### Records provided
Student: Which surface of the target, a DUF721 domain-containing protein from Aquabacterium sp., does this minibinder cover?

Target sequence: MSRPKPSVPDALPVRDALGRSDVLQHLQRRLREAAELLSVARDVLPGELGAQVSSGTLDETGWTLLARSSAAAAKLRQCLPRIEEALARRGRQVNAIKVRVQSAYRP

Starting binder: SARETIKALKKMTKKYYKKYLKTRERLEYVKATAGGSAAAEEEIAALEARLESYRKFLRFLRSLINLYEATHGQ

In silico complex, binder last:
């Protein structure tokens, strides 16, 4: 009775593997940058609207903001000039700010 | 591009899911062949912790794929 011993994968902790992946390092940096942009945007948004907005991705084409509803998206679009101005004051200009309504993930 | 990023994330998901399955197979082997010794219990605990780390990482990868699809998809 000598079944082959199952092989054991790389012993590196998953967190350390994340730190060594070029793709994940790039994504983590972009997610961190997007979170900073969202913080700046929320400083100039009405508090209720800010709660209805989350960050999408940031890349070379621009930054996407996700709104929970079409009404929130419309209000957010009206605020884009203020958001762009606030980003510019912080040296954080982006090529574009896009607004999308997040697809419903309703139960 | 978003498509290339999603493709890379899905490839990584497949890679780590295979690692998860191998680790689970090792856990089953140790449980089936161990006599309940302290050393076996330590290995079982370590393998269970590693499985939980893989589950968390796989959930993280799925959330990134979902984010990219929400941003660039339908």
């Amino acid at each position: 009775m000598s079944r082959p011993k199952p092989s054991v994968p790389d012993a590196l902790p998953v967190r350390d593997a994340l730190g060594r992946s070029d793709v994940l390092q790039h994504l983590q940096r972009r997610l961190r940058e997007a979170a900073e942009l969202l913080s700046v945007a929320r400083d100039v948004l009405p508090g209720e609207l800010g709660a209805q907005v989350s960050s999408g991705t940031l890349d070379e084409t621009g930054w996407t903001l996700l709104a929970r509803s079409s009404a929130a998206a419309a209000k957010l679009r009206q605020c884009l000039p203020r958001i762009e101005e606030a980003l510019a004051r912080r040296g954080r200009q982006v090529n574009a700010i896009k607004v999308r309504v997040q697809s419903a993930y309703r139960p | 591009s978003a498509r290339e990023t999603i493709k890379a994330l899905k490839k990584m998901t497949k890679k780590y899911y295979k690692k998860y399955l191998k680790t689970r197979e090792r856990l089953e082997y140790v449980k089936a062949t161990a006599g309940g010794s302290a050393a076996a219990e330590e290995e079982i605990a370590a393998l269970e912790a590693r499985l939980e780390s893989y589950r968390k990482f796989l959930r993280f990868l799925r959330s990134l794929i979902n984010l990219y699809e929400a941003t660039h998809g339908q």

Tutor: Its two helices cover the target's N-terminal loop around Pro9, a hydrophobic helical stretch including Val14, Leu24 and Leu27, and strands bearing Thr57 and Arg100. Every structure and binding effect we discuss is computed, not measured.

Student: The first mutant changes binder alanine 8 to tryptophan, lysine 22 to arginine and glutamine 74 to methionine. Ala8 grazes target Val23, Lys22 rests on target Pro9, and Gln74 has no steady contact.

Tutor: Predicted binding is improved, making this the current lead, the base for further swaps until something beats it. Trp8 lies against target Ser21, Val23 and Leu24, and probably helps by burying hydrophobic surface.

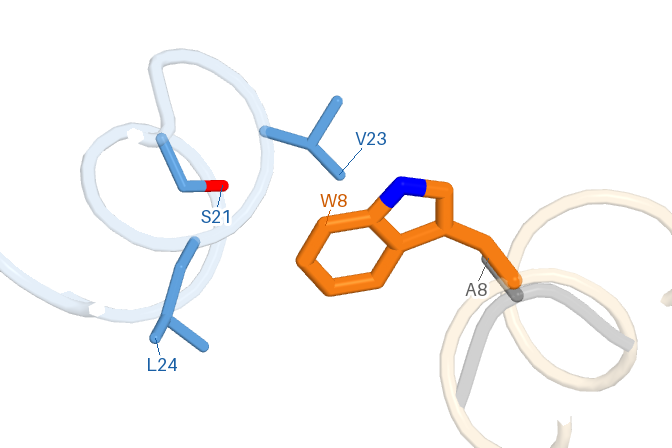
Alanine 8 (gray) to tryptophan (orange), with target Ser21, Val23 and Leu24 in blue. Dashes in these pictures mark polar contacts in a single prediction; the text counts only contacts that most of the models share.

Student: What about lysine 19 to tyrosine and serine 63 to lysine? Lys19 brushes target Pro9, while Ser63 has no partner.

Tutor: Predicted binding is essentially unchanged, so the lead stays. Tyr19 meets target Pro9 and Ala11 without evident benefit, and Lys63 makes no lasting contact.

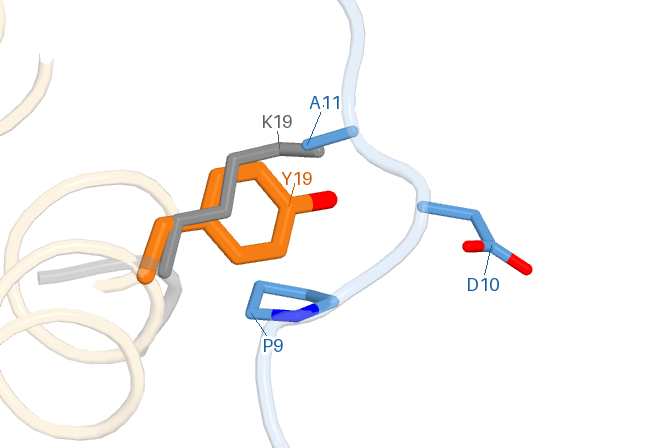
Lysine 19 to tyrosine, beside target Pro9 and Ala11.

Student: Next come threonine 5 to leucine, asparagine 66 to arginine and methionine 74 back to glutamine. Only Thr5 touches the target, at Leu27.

### Problem
State the number of lines in these entries where the word "hydrophobic" occurs, without any other words.

### Task answer
2